→ **EXERCISE BRIEF**
Restate word for word every entry that appears below, skipping its pictures.

→ **Dataset items**
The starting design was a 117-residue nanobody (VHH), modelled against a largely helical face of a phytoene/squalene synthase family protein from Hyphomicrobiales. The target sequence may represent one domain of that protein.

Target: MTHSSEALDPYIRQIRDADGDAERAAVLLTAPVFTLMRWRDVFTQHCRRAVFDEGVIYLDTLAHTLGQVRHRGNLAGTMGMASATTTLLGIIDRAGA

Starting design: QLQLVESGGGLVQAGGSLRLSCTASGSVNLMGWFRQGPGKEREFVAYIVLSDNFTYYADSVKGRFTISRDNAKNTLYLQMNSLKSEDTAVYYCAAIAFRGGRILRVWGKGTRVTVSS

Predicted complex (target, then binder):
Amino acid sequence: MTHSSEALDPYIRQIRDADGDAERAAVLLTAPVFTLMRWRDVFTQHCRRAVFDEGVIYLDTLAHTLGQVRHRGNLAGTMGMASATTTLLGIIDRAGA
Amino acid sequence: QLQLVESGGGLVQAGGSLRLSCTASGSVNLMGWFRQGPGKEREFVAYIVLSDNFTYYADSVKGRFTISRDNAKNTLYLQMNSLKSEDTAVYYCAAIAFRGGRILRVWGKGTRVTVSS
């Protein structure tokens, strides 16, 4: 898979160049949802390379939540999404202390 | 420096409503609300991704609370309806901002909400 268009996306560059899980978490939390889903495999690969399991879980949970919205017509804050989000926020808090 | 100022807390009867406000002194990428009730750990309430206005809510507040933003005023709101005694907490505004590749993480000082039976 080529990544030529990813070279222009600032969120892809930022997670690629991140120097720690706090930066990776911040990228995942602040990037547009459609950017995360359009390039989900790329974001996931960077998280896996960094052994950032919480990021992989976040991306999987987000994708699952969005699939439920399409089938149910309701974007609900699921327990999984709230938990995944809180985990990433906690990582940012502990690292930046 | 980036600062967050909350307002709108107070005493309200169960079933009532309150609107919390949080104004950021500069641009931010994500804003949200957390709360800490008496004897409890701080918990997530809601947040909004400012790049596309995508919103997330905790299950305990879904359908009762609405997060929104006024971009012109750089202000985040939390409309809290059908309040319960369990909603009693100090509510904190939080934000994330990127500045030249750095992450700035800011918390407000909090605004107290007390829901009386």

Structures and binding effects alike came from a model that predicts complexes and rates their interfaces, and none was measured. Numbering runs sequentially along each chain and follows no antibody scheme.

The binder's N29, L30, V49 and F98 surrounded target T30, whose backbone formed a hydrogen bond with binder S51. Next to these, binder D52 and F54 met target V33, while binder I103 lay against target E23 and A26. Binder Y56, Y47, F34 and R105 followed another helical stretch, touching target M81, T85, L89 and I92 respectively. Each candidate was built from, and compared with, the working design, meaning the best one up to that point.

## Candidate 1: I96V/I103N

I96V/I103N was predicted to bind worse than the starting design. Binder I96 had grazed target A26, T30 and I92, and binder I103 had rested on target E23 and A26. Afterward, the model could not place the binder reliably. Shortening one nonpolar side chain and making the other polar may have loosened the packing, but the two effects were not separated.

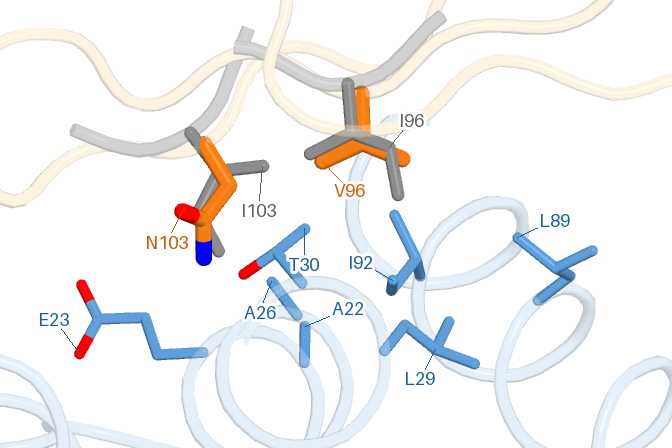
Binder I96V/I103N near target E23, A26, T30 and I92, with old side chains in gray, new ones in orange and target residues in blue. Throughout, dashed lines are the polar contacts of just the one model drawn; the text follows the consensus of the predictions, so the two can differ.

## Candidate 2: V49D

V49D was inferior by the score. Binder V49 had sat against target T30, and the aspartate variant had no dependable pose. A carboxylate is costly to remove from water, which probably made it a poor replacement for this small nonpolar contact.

→ **OUTPUT OF THE TASK**
The starting design was a 117-residue nanobody (VHH), modelled against a largely helical face of a phytoene/squalene synthase family protein from Hyphomicrobiales. The target sequence may represent one domain of that protein.

Target: MTHSSEALDPYIRQIRDADGDAERAAVLLTAPVFTLMRWRDVFTQHCRRAVFDEGVIYLDTLAHTLGQVRHRGNLAGTMGMASATTTLLGIIDRAGA

Starting design: QLQLVESGGGLVQAGGSLRLSCTASGSVNLMGWFRQGPGKEREFVAYIVLSDNFTYYADSVKGRFTISRDNAKNTLYLQMNSLKSEDTAVYYCAAIAFRGGRILRVWGKGTRVTVSS

Predicted complex (target, then binder):
Amino acid sequence: MTHSSEALDPYIRQIRDADGDAERAAVLLTAPVFTLMRWRDVFTQHCRRAVFDEGVIYLDTLAHTLGQVRHRGNLAGTMGMASATTTLLGIIDRAGA
Amino acid sequence: QLQLVESGGGLVQAGGSLRLSCTASGSVNLMGWFRQGPGKEREFVAYIVLSDNFTYYADSVKGRFTISRDNAKNTLYLQMNSLKSEDTAVYYCAAIAFRGGRILRVWGKGTRVTVSS
């Protein structure tokens, strides 16, 4: 898979160049949802390379939540999404202390 | 420096409503609300991704609370309806901002909400 268009996306560059899980978490939390889903495999690969399991879980949970919205017509804050989000926020808090 | 100022807390009867406000002194990428009730750990309430206005809510507040933003005023709101005694907490505004590749993480000082039976 080529990544030529990813070279222009600032969120892809930022997670690629991140120097720690706090930066990776911040990228995942602040990037547009459609950017995360359009390039989900790329974001996931960077998280896996960094052994950032919480990021992989976040991306999987987000994708699952969005699939439920399409089938149910309701974007609900699921327990999984709230938990995944809180985990990433906690990582940012502990690292930046 | 980036600062967050909350307002709108107070005493309200169960079933009532309150609107919390949080104004950021500069641009931010994500804003949200957390709360800490008496004897409890701080918990997530809601947040909004400012790049596309995508919103997330905790299950305990879904359908009762609405997060929104006024971009012109750089202000985040939390409309809290059908309040319960369990909603009693100090509510904190939080934000994330990127500045030249750095992450700035800011918390407000909090605004107290007390829901009386």

Structures and binding effects alike came from a model that predicts complexes and rates their interfaces, and none was measured. Numbering runs sequentially along each chain and follows no antibody scheme.

The binder's N29, L30, V49 and F98 surrounded target T30, whose backbone formed a hydrogen bond with binder S51. Next to these, binder D52 and F54 met target V33, while binder I103 lay against target E23 and A26. Binder Y56, Y47, F34 and R105 followed another helical stretch, touching target M81, T85, L89 and I92 respectively. Each candidate was built from, and compared with, the working design, meaning the best one up to that point.

## Candidate 1: I96V/I103N

I96V/I103N was predicted to bind worse than the starting design. Binder I96 had grazed target A26, T30 and I92, and binder I103 had rested on target E23 and A26. Afterward, the model could not place the binder reliably. Shortening one nonpolar side chain and making the other polar may have loosened the packing, but the two effects were not separated.

Binder I96V/I103N near target E23, A26, T30 and I92, with old side chains in gray, new ones in orange and target residues in blue. Throughout, dashed lines are the polar contacts of just the one model drawn; the text follows the consensus of the predictions, so the two can differ.

## Candidate 2: V49D

V49D was inferior by the score. Binder V49 had sat against target T30, and the aspartate variant had no dependable pose. A carboxylate is costly to remove from water, which probably made it a poor replacement for this small nonpolar contact.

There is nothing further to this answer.